Why healthcare providers will win public support for implementing digital solutions
13 December 2018
A recent survey reported by the HSJ shows that the public’s highest priorities for new NHS funding are cancer care and staffing, while their lowest are digital access and better services for vulnerable groups.
While it is understandable that the public would choose ‘clinical’ over ‘digital’ in a binary choice, we should be very clear in our viewpoint that , the two things are not mutually exclusive and that we need to be making the case for how digital will bring enormous benefits to patients, not just in terms of processes but also in terms of the quality of their own treatment and care.
In his first speech after being appointed Health and Social Care Secretary in July 2018, Matt Hancock said: “From today, let this be clear – tech transformation is coming.” This statement could not have come sooner. Technology is already transforming how people live, work and play, but the healthcare sector has, to date been slow in taking advantage of these developments, and in many cases, is playing catch up with other industries.
With increasingly strained budgets, an increase in chronic conditions and an ageing population that will require more care in the future; a renewed priority and focus on technology will be central to the transformational change required by today’s NHS. If properly integrated into an organisation’s overall strategy, technology can enable reform across the system which can, in turn, contain costs, improve access and save lives.

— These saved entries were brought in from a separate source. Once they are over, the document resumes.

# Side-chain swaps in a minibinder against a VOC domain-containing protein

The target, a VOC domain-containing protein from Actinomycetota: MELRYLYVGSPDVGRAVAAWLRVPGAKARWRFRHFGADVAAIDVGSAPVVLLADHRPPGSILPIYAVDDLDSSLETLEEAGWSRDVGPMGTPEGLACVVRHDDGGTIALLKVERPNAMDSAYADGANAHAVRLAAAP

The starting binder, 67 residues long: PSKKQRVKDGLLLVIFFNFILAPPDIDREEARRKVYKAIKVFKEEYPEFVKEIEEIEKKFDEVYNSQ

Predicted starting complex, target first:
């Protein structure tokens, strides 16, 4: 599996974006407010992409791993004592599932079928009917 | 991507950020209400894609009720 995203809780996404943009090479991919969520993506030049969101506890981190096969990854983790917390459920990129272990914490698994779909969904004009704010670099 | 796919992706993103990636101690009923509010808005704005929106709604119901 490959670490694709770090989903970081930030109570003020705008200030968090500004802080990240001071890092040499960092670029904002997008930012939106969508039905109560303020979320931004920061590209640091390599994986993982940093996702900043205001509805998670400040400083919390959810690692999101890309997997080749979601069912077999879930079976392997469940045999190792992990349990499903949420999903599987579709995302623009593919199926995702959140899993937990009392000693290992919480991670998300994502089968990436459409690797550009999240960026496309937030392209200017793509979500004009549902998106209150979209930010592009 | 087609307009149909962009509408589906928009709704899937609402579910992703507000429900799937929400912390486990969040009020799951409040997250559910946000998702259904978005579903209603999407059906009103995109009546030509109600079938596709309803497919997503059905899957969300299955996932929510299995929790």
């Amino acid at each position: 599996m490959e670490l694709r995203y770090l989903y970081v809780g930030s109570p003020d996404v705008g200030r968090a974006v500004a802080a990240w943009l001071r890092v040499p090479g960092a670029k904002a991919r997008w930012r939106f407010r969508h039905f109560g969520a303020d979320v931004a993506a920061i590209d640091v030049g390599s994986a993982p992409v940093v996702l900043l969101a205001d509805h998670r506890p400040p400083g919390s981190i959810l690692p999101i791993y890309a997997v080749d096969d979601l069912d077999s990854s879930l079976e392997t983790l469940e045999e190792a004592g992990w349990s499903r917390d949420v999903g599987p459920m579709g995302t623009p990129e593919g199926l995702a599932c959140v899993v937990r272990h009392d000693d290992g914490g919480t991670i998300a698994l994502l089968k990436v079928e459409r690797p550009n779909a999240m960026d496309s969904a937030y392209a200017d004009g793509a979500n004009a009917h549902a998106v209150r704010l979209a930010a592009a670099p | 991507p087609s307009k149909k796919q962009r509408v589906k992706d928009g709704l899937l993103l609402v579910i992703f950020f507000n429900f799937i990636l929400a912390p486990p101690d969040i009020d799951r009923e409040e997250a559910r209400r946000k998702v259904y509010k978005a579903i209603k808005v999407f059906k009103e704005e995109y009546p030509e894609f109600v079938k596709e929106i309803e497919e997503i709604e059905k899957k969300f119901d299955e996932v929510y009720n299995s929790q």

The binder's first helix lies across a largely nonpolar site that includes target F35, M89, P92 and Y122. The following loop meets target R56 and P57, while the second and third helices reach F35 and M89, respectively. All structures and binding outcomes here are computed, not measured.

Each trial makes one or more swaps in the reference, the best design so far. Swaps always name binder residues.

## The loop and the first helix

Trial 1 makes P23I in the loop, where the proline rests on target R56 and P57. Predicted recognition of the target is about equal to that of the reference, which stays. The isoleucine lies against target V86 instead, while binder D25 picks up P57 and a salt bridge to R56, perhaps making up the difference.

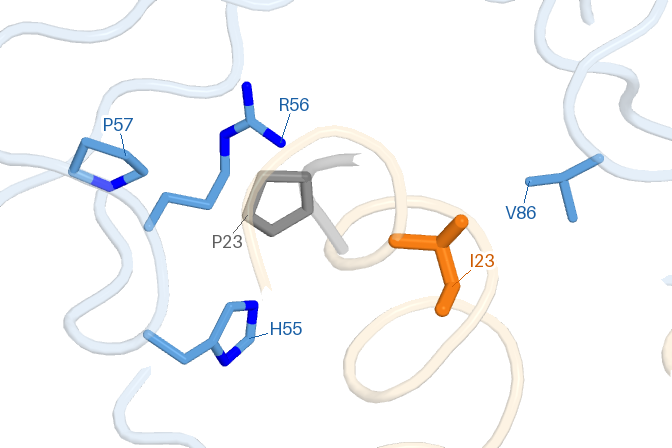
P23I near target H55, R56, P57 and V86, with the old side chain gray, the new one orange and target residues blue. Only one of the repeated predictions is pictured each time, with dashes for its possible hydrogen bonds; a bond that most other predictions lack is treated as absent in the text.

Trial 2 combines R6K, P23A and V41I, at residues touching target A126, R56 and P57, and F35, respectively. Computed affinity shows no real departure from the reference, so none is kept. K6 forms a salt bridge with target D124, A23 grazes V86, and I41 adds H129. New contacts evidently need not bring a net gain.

We are working with health providers, life sciences and technology companies across the globe to create a ‘digital’ vision for health in the future that is engaging for staff, patients and service users.
The challenge faced by providers, life sciences and technology companies is to create a vision based on the bigger picture:
- Every penny saved by digitising processes and driving up productivity can be reinvested into better treatments.
- Digital advances are leading to improved treatment of conditions, from Artificial Intelligence to analyse genomic data to the use of mobile devices and IoT technologies, to enhance patient engagement and clinical trials for new therapies and drugs.
- Care delivery uses technology to communicate and monitor patients’ health in new ways. Using wearables and apps, for example, to keep patients informed and in control of their own health, particularly for chronic conditions. Virtualisation of medical consultations can enable clinicians to manage a higher number of patients without the need for physical presence.
- Technology enabled care logistics can transform the efficiency of managing patients through the health system, for example by automating referrals and notifications, managing appointments and treatment schedules online and digitising forms.
- Care management technologies are able to focus on empowering patients to manage their own health and wellbeing, giving them control through information, apps and online communities that can improve preventative actions and lifestyle choices.
Our own research shows that patients see some clear advantages for the introduction of AI and tech to the healthcare industry. There is clearly a journey that patients are on in accepting new technologies but there is more work to be done on reassuring them that the new developments will continue to prioritise their relationships with the staff whom they interact with.
However, if just a proportion of the UK population start to use more services delivered through technology it could begin to deliver savings by freeing up both staff and resources. This could, in turn, make a serious contribution to addressing the huge financial challenges facing the health system in the UK.